Служба новостей Автор статьи
Ученые усовершенствовали нейросеть AlphaFold3 д...

AI Изображение создано с помощью ИИ и носит иллюстративный характер

Международная группа биологов разработала метод, позволяющий нейросети AlphaFold3 точнее определять форму изменчивых участков белковых молекул. Это открывает путь к пониманию их роли в работе ферментов и других белков. Результаты опубликованы в пресс-службе Института науки и технологий Австрии. Об этом рассказывает издание Pro город будущего.

Традиционные методы, такие как рентгеновская кристаллография, дают усредненные изображения, на которых гибкие участки молекул не видны. Ранее считалось, что они играют незначительную роль, но сейчас ученые активно изучают их влияние на функции белков.

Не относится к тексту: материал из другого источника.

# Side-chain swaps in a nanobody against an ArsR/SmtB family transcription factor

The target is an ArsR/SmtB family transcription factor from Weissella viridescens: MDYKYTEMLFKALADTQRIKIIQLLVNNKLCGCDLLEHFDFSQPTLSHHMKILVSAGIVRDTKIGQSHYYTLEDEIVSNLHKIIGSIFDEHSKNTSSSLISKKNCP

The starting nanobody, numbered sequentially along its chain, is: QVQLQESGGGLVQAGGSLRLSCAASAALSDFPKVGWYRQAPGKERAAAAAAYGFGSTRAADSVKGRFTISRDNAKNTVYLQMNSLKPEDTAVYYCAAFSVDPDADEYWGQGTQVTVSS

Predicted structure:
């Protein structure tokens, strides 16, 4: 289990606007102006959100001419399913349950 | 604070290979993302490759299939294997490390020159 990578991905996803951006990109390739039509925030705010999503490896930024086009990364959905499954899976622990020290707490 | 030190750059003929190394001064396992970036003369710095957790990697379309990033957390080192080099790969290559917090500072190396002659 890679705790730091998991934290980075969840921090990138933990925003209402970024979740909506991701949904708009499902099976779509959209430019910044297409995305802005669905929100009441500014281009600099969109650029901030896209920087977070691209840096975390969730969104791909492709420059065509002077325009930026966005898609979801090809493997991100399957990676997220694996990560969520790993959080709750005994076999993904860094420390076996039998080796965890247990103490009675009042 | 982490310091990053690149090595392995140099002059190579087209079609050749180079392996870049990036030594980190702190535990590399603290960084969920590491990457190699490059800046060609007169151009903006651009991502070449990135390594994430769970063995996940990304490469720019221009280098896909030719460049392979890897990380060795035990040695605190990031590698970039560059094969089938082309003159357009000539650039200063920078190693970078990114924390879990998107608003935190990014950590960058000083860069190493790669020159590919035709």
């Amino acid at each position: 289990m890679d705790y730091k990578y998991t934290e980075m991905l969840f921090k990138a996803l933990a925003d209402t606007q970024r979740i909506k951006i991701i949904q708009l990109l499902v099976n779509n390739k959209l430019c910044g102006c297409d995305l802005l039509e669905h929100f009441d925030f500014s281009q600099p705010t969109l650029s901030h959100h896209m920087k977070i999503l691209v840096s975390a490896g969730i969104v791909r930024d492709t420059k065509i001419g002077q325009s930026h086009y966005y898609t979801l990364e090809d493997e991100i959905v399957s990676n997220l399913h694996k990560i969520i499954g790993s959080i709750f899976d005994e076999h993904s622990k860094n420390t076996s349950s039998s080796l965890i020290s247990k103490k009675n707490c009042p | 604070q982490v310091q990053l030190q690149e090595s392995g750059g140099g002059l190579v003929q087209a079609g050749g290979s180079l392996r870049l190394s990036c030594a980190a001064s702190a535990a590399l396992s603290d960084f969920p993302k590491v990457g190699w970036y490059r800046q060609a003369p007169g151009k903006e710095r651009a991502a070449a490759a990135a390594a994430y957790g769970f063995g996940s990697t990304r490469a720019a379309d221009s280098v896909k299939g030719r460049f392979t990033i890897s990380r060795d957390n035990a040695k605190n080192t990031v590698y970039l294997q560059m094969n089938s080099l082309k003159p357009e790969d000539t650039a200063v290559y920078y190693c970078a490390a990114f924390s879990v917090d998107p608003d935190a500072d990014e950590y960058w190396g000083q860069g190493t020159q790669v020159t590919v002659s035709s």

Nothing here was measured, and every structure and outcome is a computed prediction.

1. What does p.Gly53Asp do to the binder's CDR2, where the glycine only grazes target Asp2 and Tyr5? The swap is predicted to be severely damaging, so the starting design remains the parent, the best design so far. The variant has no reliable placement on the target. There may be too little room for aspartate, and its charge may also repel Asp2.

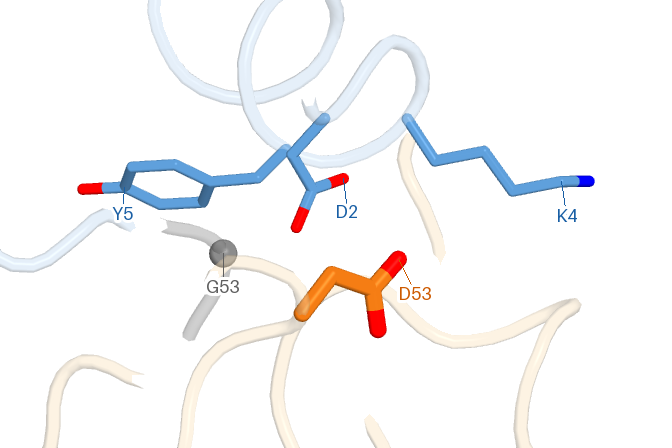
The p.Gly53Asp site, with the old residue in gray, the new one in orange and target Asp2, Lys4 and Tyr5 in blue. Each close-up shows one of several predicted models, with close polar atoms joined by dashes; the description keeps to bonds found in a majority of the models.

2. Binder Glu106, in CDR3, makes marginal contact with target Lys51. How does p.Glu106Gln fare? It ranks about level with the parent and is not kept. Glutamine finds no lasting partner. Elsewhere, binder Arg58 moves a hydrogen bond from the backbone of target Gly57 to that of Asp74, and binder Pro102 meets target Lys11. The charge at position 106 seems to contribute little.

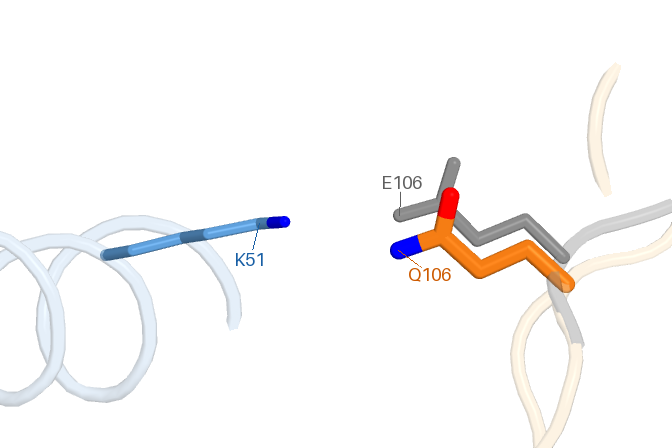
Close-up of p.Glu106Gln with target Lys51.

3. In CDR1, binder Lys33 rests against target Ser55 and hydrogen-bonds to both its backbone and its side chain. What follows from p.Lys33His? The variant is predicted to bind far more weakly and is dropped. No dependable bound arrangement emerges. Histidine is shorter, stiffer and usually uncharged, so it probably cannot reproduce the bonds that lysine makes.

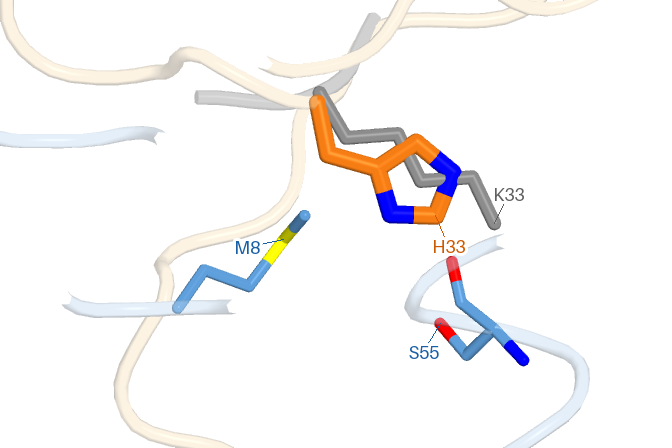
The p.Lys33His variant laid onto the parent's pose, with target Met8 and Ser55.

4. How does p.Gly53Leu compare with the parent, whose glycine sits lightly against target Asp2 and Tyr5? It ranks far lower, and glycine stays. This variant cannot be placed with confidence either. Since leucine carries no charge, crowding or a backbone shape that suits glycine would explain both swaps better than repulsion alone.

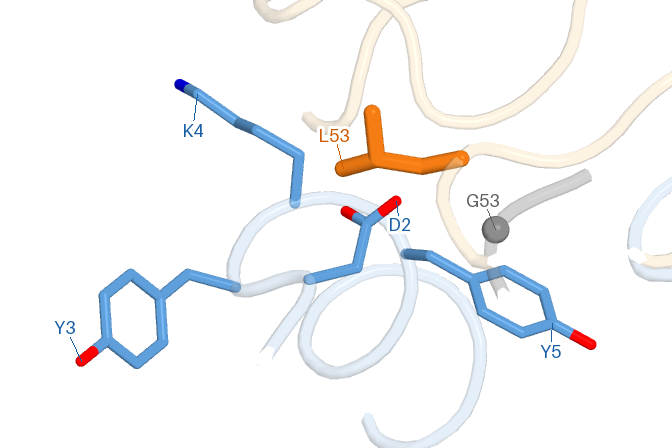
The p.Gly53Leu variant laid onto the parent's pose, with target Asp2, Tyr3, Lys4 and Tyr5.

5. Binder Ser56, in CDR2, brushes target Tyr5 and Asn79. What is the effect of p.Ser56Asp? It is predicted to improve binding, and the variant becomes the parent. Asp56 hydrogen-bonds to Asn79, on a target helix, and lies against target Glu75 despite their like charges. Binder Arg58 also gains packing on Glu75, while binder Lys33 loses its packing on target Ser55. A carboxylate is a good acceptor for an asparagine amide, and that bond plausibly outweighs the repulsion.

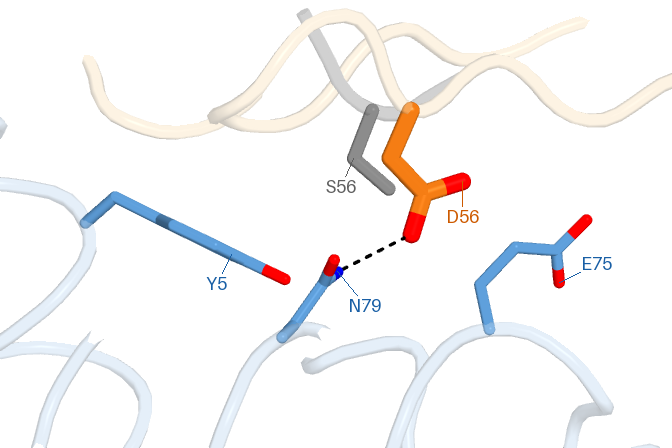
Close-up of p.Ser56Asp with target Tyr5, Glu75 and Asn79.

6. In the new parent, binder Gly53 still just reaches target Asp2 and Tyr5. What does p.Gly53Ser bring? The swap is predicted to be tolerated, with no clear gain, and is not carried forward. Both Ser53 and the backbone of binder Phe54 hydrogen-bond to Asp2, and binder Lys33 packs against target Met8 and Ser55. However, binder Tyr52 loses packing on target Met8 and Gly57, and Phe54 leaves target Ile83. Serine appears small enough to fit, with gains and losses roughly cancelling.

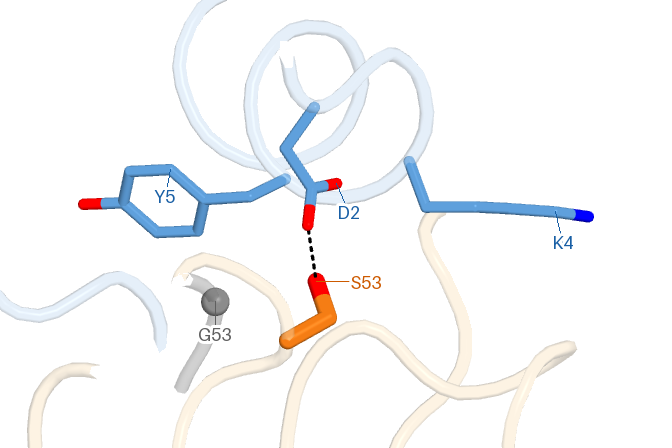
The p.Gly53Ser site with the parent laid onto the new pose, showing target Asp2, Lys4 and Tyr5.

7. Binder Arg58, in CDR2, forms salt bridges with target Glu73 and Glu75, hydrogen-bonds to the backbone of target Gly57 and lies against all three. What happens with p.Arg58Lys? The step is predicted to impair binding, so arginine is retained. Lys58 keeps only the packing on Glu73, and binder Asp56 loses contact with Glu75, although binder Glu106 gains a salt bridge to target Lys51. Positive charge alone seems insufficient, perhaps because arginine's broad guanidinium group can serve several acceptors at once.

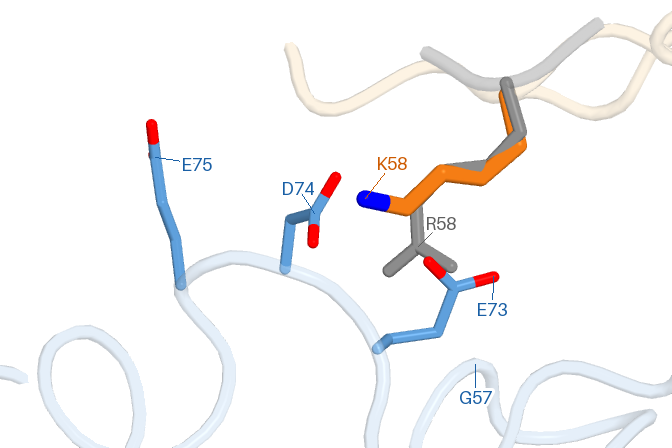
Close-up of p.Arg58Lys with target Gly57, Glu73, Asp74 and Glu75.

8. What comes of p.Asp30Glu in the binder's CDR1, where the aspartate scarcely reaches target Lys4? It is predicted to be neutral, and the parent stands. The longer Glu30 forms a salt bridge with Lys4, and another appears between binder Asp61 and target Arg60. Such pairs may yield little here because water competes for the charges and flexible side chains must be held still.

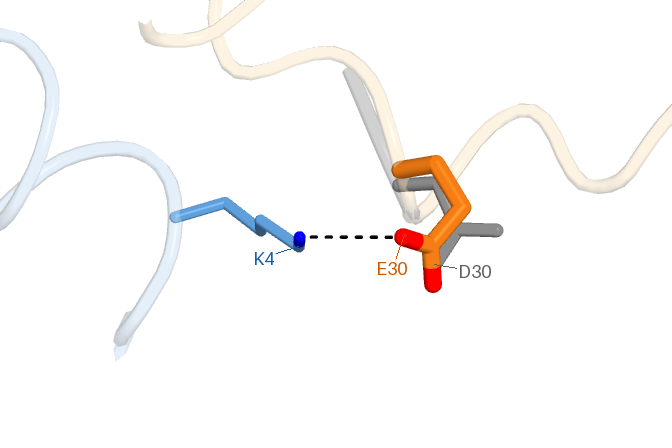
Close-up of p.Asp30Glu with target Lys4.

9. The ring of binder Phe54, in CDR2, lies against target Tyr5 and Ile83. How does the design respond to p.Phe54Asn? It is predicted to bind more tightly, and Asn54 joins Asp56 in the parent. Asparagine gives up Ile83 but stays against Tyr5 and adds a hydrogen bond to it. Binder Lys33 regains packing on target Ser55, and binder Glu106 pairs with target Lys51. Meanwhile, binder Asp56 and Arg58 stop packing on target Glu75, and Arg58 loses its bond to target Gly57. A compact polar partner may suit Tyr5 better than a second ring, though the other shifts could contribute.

Новая версия AlphaFold3 анализирует не только аминокислотную последовательность, но и данные криоэлектронной микроскопии и спектроскопии ядерного магнитного резонанса. Это позволяет нейросети точнее определять расположение атомов в подвижных частях молекул.

Проверки показали, что обновленная система на 77% точнее моделирует сложные структуры по сравнению с предыдущими версиями. Благодаря этому ученые смогли раскрыть структуру белка бета-2-микроглобулина и других слабо изученных молекул, выявив ранее неизвестные вариации. Исследователи надеются, что новый подход позволит ответить на вопросы, недоступные традиционной кристаллографии.